还有的就是生意上的一些小事,跟案件更没有半点关系。
酒喝的多了,谈性极佳,这爷俩都是有点文化的人,愿意多说点,就是说的越来越没逻辑。
腾雨花没有饮酒,小声道:“我想起来,在姐姐正常怀孕的时间里,我去照顾她、陪她聊天解闷时,她曾跟我提起过一个梦。”
凌虚子挥手示意那爷俩别再废话了,专心听腾雨花说话。
孕妇在怀孕期间做的梦,往往被认为具有某种对未来的预示,非常重要。
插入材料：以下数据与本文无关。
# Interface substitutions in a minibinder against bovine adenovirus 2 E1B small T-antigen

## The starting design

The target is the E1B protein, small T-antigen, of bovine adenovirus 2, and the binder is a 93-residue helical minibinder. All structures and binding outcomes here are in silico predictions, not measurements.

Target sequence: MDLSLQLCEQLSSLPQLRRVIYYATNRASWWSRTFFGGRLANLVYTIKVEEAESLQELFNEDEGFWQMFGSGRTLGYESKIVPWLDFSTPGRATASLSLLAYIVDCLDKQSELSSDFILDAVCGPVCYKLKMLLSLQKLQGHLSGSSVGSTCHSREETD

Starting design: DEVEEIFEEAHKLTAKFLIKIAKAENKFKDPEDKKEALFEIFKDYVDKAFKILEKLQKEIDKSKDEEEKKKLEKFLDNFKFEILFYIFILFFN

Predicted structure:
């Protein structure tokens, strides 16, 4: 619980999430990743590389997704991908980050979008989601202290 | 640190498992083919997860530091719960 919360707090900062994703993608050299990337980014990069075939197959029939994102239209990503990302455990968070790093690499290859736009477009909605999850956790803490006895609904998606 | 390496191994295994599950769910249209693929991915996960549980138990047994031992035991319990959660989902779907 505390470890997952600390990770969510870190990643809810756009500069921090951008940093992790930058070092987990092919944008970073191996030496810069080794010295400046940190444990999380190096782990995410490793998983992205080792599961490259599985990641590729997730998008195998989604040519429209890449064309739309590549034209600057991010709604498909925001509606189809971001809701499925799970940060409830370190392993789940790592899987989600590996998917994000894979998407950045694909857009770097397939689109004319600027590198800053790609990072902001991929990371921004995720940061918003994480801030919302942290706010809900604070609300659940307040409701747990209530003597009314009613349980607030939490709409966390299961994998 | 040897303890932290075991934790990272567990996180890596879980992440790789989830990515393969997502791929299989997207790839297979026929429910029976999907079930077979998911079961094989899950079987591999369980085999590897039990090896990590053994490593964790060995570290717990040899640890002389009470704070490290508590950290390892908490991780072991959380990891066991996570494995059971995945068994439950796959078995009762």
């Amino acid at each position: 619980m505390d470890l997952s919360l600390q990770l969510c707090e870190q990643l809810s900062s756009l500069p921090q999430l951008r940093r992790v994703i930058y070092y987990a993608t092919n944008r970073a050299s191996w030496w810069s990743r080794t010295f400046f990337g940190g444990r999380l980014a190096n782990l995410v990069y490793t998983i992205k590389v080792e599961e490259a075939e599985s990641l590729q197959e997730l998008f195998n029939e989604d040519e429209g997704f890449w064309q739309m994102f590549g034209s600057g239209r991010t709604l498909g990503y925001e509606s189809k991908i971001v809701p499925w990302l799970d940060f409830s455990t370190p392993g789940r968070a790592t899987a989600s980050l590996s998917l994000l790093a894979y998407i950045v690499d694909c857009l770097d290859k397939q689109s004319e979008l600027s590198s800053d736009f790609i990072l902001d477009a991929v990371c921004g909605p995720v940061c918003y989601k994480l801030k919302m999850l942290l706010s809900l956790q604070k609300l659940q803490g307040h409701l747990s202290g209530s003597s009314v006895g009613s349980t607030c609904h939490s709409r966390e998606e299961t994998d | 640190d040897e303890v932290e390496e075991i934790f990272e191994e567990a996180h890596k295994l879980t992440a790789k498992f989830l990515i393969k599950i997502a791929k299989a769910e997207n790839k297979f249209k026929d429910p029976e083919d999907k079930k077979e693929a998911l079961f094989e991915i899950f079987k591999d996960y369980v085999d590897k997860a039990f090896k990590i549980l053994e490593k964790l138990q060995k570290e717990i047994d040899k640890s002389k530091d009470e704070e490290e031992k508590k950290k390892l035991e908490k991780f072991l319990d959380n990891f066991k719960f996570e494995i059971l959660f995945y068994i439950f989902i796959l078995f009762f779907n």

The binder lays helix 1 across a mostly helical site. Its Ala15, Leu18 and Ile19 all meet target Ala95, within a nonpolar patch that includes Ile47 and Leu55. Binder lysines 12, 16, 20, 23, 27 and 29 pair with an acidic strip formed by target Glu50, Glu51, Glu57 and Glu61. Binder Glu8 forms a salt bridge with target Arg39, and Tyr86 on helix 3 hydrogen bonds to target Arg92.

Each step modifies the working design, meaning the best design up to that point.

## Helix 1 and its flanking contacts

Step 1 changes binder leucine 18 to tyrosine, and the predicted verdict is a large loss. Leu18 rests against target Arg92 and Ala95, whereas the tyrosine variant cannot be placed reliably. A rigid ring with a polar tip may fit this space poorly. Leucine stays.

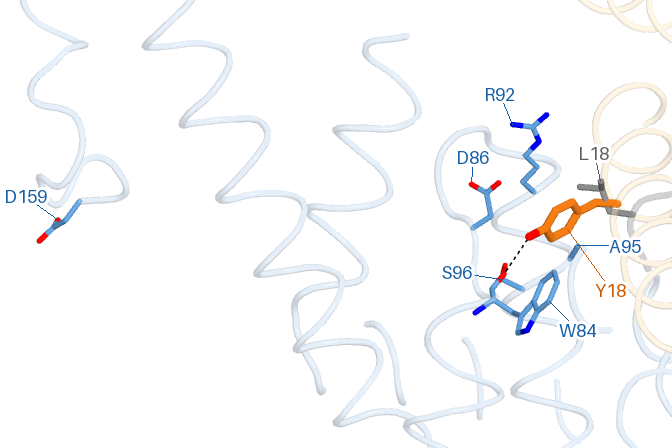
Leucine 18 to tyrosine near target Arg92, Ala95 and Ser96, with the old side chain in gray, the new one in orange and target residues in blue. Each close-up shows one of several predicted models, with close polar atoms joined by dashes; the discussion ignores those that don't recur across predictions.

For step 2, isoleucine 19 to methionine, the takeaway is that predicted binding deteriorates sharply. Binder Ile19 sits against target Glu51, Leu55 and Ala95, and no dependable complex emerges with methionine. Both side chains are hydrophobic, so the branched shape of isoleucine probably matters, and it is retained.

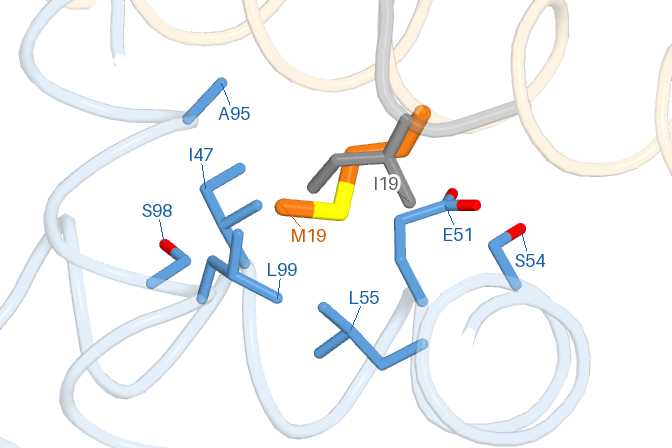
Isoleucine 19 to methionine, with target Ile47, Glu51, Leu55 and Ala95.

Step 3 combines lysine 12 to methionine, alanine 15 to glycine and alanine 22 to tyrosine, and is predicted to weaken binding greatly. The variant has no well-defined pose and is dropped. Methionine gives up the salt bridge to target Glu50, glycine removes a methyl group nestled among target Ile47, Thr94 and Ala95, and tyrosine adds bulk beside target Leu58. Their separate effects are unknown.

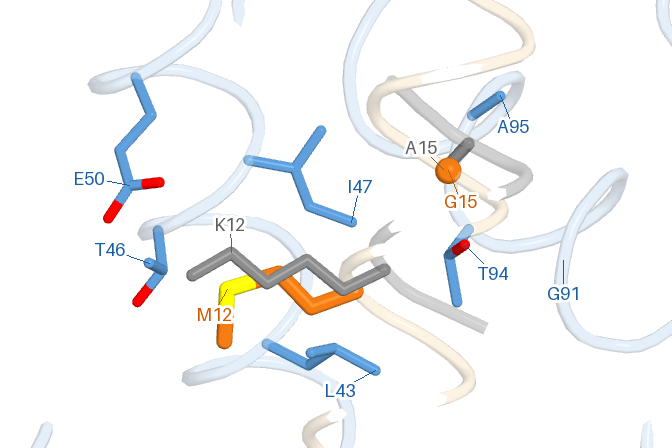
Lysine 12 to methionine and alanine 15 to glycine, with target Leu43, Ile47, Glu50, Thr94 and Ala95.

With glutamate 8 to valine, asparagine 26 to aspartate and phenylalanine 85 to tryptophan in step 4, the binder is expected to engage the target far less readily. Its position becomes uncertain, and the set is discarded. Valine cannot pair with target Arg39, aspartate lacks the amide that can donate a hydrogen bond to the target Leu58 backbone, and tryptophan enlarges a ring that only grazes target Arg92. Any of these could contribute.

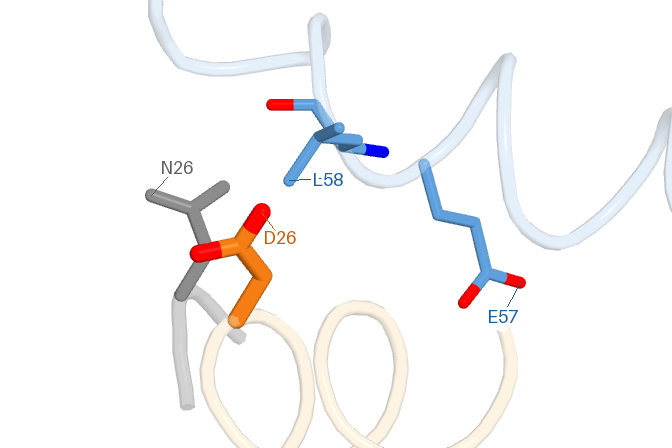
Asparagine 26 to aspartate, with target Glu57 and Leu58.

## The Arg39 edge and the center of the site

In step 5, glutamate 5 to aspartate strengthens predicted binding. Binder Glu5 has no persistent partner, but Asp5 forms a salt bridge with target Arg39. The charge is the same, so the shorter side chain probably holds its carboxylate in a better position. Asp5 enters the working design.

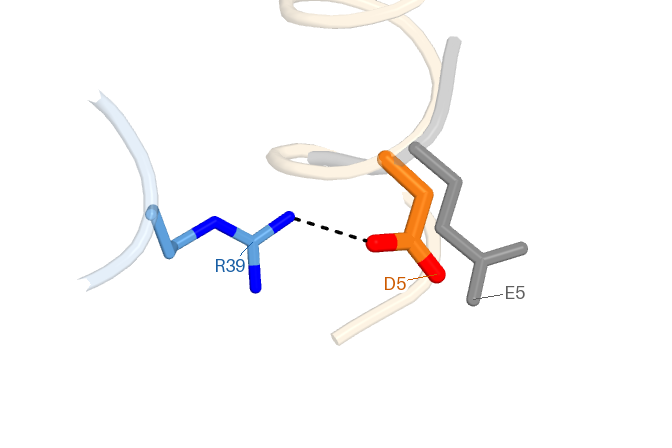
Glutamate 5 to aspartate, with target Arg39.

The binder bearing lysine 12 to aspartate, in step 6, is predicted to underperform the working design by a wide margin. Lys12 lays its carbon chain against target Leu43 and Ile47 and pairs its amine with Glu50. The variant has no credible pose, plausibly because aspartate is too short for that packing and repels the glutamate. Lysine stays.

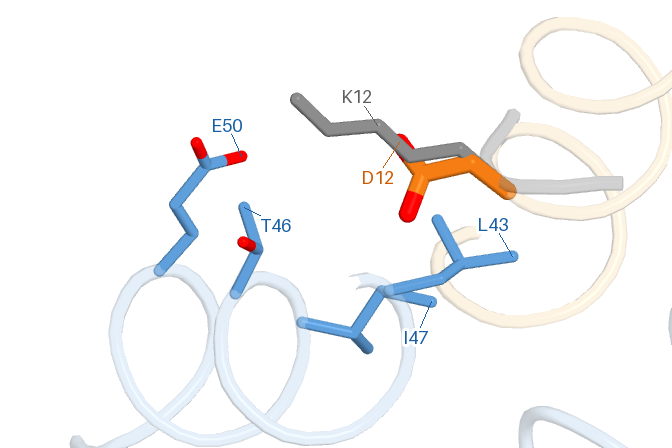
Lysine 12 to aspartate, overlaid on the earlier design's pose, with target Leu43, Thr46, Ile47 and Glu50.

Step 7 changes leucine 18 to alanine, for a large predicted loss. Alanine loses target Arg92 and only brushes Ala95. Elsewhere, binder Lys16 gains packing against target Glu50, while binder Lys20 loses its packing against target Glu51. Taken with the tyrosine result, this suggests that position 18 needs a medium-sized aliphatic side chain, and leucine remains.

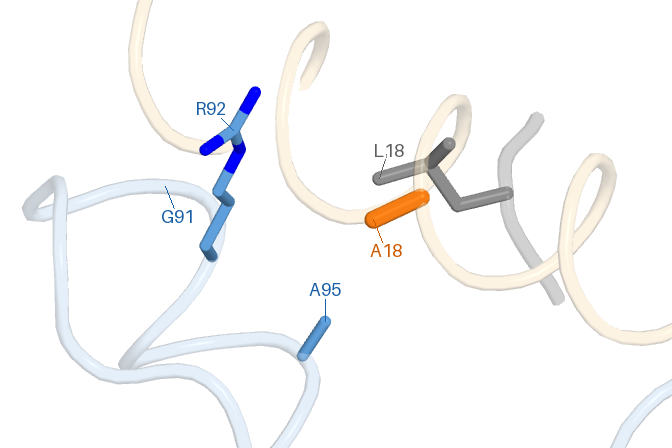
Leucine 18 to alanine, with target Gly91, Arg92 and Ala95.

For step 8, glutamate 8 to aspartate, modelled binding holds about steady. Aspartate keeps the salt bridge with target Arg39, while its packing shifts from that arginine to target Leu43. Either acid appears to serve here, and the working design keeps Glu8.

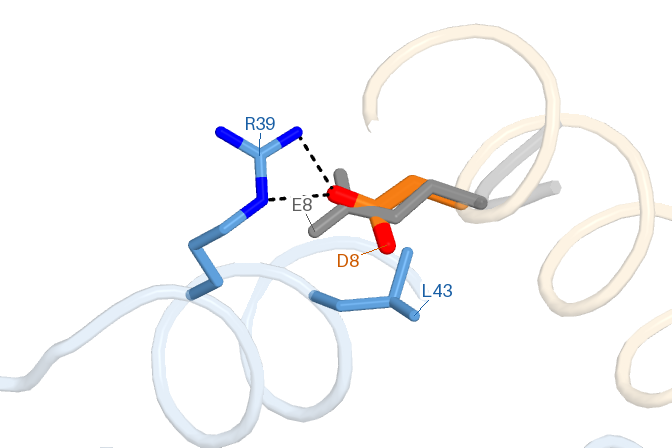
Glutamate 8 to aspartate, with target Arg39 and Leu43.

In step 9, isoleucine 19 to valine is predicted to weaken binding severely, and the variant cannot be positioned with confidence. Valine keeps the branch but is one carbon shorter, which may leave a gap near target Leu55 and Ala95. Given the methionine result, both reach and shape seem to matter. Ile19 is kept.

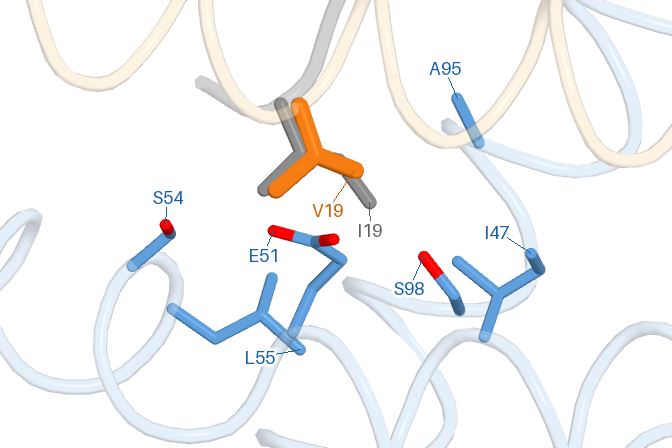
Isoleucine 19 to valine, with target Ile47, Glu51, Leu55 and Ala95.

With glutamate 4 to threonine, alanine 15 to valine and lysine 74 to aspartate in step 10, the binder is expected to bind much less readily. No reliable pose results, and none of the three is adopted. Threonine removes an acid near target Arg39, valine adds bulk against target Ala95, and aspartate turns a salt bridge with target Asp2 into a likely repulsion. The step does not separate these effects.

解读相关的梦境,也成了重中之重,因为很可能关系到产妇和胎儿的健康。
对于活着的人而言,很少有比种族延续更重要的事。
像腾彦就类似于一个皈依者。他脱离了自己的家,舍弃了自己的姓氏,加入了腾家,重新有了姓,为了能让自己有归属感,就得全力供奉腾家的祖先——这很重要。
以血缘为纽带的家族,供奉同一个公认的祖先,能有效增加凝聚力。何况这是一个真的有神仙和精怪的世界,更别提人死后会去地府了。
老祖宗真的会在地府看着儿孙。
家族里的孩子也真的会受到祖宗阴德的关照。
祖先祭祀就成为了一套行之有效的系统。
在这套与地府运行相关的系统之下,家族中一个孕妇的梦,还有可能是祖先托梦。
这就是一个家族的大事。
“你从来没说过。”腾凌云讶异。
腾彦也没听说过。
腾雨花低着头:“只是一个梦而已,我没想过会很重要。”
“不,重要与否,要看内容,我们先听听二小姐的话。”凌虚子再次强调要让腾家的男人们闭嘴。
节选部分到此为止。